*Required action*. Every line holding the string "sugar" is to be copied from the entries below.

Data entries:
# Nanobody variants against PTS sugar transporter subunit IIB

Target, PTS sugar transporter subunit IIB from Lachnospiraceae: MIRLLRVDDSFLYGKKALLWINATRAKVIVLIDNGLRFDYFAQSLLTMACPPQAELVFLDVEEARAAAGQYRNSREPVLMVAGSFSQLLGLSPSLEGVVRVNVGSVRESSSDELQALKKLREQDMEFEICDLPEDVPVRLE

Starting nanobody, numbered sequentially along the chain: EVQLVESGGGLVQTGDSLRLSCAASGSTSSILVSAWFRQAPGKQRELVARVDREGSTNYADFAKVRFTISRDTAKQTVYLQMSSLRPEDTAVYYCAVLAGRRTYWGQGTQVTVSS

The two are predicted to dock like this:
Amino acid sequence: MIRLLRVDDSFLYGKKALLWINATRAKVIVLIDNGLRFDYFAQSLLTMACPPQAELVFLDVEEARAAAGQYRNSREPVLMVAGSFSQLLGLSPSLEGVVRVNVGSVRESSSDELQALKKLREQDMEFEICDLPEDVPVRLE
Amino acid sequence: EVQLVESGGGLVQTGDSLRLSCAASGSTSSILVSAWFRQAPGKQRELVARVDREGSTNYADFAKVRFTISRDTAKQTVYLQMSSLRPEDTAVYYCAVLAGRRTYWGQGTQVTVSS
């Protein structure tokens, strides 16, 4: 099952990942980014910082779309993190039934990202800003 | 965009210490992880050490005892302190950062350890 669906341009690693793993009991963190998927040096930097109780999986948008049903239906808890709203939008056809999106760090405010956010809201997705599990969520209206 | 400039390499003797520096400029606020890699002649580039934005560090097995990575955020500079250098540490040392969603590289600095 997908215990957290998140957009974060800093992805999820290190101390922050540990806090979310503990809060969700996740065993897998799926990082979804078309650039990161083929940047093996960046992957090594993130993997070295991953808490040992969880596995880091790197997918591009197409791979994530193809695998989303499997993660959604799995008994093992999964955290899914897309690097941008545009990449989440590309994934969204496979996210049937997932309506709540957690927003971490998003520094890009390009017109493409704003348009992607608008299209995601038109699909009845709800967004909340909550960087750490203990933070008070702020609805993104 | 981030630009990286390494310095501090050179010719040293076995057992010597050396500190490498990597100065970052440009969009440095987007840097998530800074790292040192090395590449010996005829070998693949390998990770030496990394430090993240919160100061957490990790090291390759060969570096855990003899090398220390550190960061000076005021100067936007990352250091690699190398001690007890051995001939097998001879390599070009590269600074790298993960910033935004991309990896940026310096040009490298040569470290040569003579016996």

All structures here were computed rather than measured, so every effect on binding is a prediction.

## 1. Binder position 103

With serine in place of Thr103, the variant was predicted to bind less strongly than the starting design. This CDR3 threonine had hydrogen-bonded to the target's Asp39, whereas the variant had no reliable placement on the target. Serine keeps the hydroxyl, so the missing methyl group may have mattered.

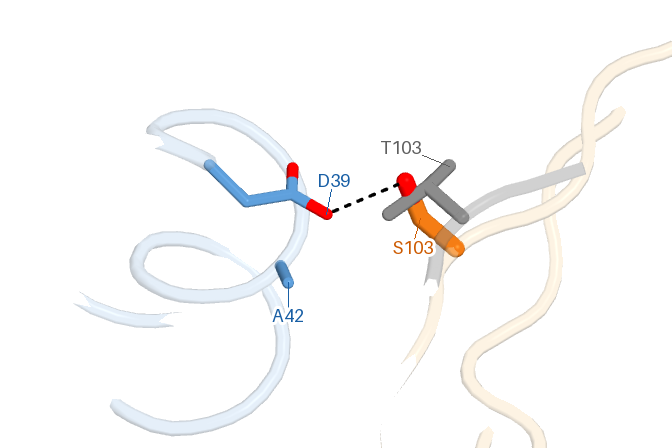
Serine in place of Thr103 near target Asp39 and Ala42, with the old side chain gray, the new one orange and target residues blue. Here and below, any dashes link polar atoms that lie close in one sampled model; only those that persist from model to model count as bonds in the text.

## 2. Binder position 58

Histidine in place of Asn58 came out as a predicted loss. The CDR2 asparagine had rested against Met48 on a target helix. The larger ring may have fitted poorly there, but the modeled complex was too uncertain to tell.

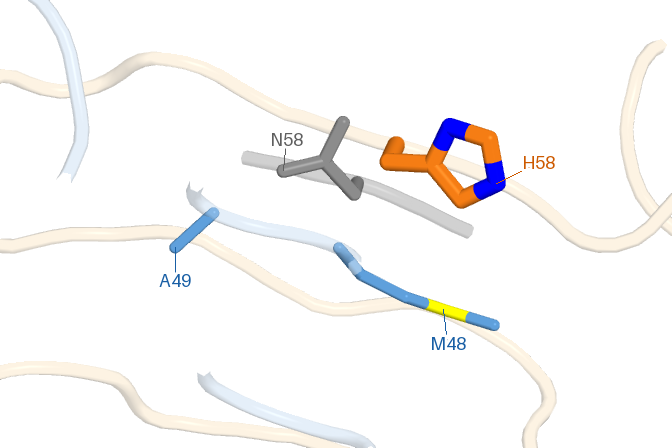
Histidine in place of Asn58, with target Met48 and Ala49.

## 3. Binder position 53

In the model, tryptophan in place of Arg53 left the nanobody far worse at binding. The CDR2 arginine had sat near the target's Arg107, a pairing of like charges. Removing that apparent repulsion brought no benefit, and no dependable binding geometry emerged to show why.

*Task answer*.
# Nanobody variants against PTS sugar transporter subunit IIB
Target, PTS sugar transporter subunit IIB from Lachnospiraceae: MIRLLRVDDSFLYGKKALLWINATRAKVIVLIDNGLRFDYFAQSLLTMACPPQAELVFLDVEEARAAAGQYRNSREPVLMVAGSFSQLLGLSPSLEGVVRVNVGSVRESSSDELQALKKLREQDMEFEICDLPEDVPVRLE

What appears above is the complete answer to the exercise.